If GPs are contracted in to a medical scheme network, they might be pressurised to recommend cheaper treatment options and medications, say SA health bodies.
The Board of Healthcare Funders (BHF) and the IPA Foundation (IPAF) is extremely concerned at the comments made recently by the Health Professions Council of South Africa concerning Designated Service Providers (DSPs).
The HPCSA recently released a statement to the effect that healthcare practitioners should be cautious when concluding designated service provider (DSP) agreements with medical schemes as the medical schemes attempted to reduce costs by applying pressure on practitioners within a DSP network to prescribe medication or recommend treatment options, when other more appropriate, albeit more expensive, options were medically indicated and readily available.
Pushing healthcare costs down
In the current environment where there are no regulated tariffs for healthcare procedures, the ability for medical schemes to contract with DSPs is an important mechanism to moderate the uncertainty relating to cost of healthcare.
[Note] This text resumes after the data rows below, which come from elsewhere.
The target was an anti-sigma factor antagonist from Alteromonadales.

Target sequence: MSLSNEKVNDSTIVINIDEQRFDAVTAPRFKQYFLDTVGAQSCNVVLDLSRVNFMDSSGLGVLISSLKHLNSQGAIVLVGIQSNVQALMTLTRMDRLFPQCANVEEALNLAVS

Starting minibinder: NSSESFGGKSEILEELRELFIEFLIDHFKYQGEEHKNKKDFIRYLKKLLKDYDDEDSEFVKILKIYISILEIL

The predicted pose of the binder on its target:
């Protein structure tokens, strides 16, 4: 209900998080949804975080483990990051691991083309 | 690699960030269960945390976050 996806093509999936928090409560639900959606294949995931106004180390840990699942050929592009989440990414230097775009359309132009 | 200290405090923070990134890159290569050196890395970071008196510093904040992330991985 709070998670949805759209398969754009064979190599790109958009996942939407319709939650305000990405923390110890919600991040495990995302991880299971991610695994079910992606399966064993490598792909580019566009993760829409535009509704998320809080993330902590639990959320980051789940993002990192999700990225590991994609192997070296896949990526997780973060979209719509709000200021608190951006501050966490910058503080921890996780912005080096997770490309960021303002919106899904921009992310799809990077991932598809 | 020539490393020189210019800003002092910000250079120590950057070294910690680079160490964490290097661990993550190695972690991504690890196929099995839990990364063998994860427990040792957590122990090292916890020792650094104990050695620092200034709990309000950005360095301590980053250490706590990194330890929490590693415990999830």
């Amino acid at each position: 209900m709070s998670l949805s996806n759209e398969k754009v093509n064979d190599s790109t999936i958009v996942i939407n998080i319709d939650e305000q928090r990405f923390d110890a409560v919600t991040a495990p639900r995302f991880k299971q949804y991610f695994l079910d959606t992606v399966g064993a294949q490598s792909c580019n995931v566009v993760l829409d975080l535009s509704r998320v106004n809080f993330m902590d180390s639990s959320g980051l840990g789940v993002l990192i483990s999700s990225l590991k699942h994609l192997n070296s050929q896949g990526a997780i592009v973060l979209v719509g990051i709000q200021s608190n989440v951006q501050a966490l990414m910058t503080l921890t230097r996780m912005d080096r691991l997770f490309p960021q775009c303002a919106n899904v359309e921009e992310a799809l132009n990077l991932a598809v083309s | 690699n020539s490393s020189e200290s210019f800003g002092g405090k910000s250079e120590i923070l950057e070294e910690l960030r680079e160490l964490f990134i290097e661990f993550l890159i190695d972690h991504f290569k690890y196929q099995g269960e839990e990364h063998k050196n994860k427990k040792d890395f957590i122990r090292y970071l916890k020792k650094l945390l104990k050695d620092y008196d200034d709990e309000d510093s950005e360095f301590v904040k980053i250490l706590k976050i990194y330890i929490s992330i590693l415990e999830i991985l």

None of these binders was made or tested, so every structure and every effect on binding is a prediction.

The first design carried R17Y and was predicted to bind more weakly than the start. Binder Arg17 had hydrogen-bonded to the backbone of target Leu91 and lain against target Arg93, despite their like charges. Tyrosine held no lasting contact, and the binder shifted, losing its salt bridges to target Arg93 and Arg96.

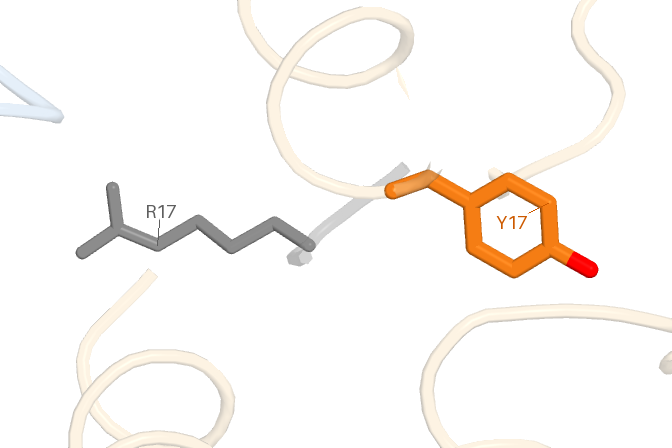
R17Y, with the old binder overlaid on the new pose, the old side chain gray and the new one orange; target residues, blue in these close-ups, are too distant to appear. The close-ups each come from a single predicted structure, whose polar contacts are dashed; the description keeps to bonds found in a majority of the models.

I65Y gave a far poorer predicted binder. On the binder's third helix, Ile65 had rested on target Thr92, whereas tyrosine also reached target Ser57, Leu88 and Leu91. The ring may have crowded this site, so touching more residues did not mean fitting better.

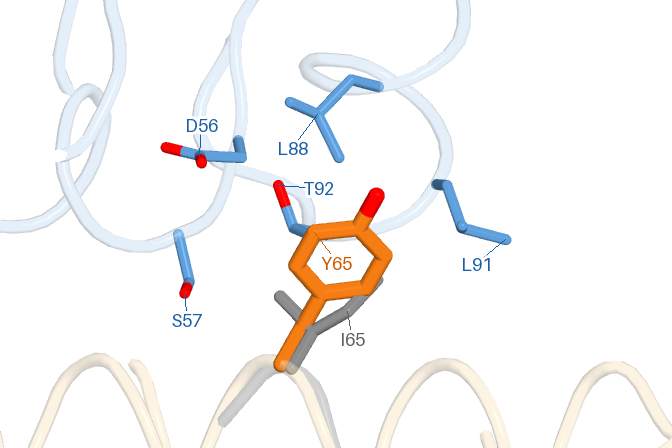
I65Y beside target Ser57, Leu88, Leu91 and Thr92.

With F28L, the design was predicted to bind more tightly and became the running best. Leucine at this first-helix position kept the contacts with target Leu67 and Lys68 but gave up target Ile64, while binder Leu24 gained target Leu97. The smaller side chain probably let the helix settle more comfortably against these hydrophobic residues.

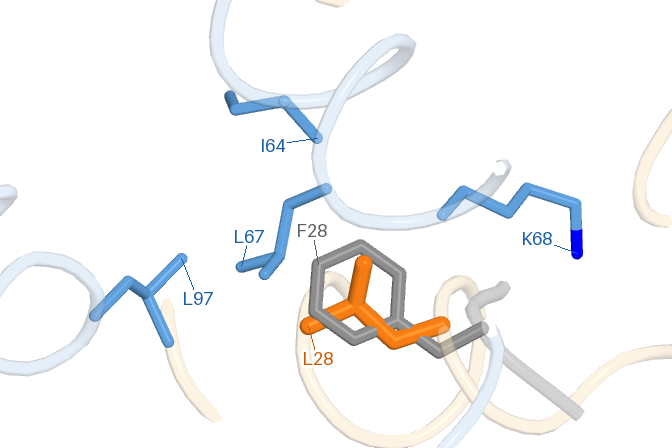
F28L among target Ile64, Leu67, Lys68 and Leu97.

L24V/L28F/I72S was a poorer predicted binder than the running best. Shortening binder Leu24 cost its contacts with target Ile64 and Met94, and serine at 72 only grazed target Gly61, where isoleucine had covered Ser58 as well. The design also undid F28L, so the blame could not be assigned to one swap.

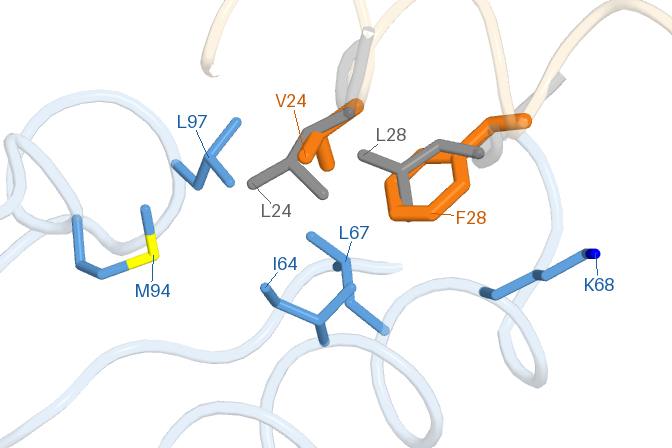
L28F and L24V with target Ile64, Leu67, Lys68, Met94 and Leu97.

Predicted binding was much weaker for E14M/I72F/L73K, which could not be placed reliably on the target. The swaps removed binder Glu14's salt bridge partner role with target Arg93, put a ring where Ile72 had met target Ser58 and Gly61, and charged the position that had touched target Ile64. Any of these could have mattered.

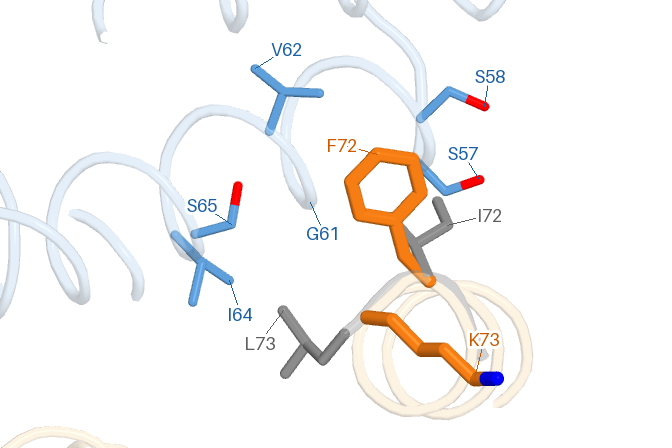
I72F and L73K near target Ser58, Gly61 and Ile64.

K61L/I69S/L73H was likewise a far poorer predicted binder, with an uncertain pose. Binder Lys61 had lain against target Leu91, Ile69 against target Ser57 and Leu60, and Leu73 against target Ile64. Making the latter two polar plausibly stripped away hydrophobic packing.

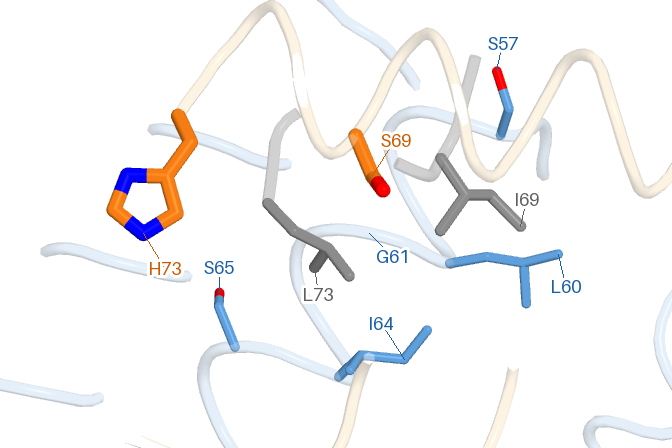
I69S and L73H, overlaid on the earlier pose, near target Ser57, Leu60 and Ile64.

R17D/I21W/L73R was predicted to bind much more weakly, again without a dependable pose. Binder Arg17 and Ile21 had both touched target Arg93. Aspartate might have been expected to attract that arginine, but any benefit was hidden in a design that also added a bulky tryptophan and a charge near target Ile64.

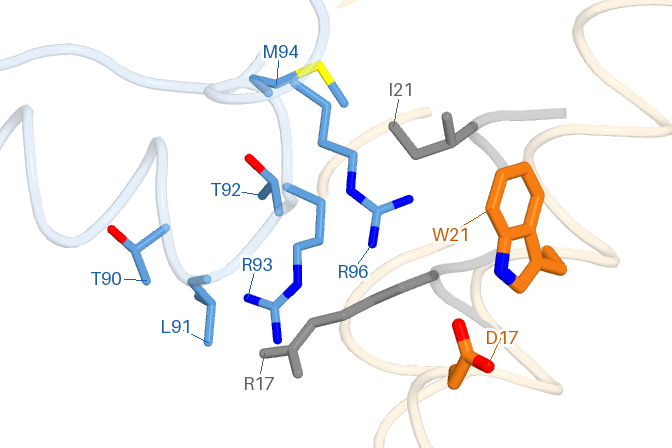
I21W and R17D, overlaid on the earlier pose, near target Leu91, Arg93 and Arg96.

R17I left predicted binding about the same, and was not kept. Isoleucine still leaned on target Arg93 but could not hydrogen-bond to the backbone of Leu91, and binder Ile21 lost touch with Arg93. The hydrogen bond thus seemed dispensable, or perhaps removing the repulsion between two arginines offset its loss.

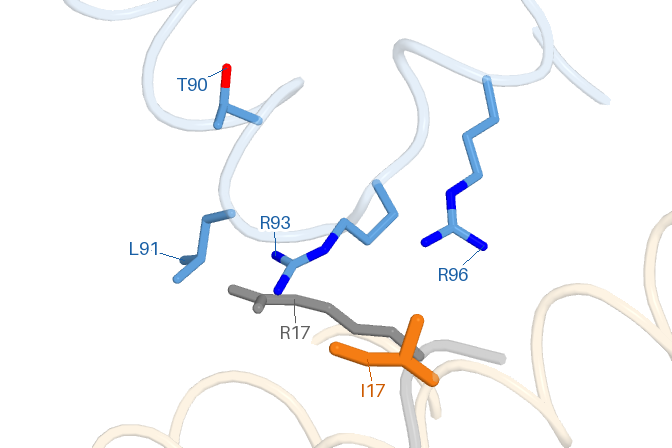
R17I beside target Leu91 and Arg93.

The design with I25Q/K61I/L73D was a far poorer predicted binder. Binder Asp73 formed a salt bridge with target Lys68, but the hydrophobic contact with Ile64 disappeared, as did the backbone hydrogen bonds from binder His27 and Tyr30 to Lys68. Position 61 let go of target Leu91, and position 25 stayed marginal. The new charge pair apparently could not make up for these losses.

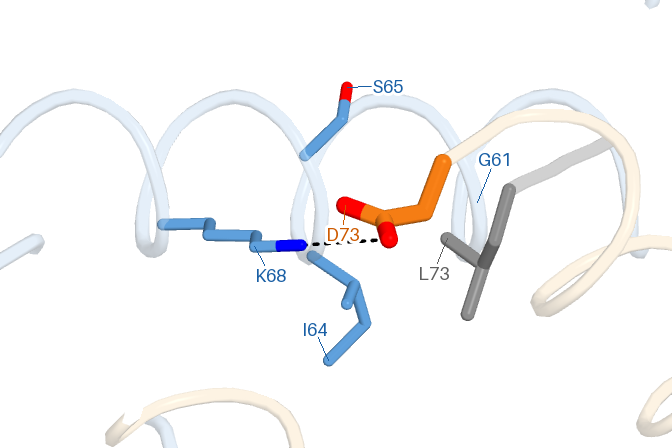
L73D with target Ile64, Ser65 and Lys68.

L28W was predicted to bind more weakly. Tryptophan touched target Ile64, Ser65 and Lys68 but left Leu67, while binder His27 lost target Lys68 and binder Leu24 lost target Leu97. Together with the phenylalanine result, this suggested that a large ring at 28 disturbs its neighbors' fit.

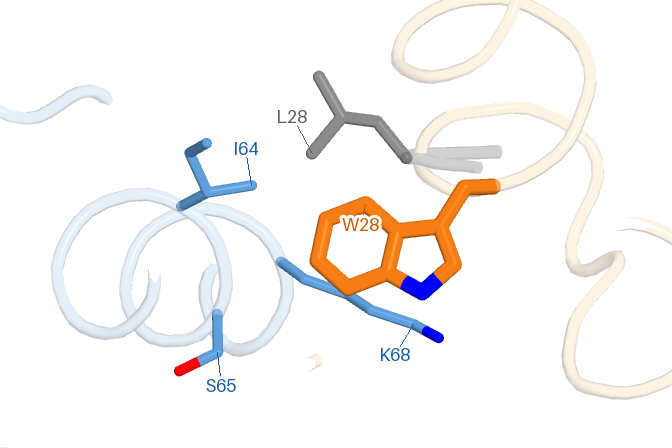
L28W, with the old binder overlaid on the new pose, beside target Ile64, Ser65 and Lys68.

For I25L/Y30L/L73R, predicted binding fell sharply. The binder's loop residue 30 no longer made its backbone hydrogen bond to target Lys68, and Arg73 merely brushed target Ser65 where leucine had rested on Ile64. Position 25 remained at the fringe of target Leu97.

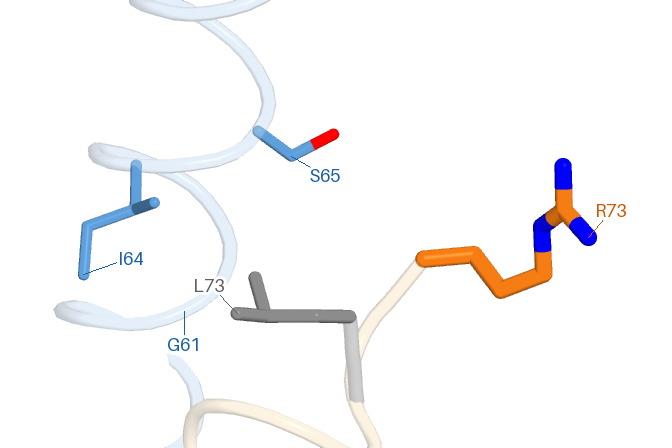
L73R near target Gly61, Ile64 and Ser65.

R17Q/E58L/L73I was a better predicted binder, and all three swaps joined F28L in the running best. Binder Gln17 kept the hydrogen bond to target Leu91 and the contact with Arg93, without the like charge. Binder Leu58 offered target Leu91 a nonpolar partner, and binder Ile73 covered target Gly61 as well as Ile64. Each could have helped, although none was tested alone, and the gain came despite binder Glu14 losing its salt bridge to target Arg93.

Without this, medical scheme patients could be faced with unaffordable co-payments which will impact on their access to quality health care. DSP contracted providers agree to service patients within defined parameters and costs.
Medical scheme formularies (the list of medicines covered by schemes) are compiled in consultation with healthcare practitioners in order to manage efficiency and to ensure that the healthcare rand is optimally spent. The formulary does not dictate what a doctor may prescribe but is a guide as to what will be covered by the scheme.
The IPA Foundation supports responsible contracting between doctors in DSPs and schemes, based on widely accepted principles of fair competition, and embracing the “any willing provider” concept. Registered providers voluntarily subject themselves to peer profiling, peer review and mentoring, all of which are based upon the highest quality assurances, combined with reduction of unnecessary, and often wasteful down-stream costs. In return for this behaviour the providers qualify for an enhanced remuneration fee.
The IPA Foundation is attuned to both over-servicing, and under-servicing and is committed to the elimination of both together with the delivery of the highest quality medical services at all times by its GP supporters.
Both parties fully identify with the cautionary offered by Regulation 7(3) of the Ethical Rules of Conduct for practitioners registered under the Health Professions Act of 1974, which states that practitioners “shall not offer or accept any payment, benefit or material consideration which is calculated to induce him or her to act or not to act in a particular way not scientifically, professionally or medically indicated or to under-service, over-service or over-charge patients”.
The BHF and IPAF believe that the HPCSA and the CMS should engage with the Medical scheme industry and organised doctor groupings to find a solution to the HPCSA’s concerns.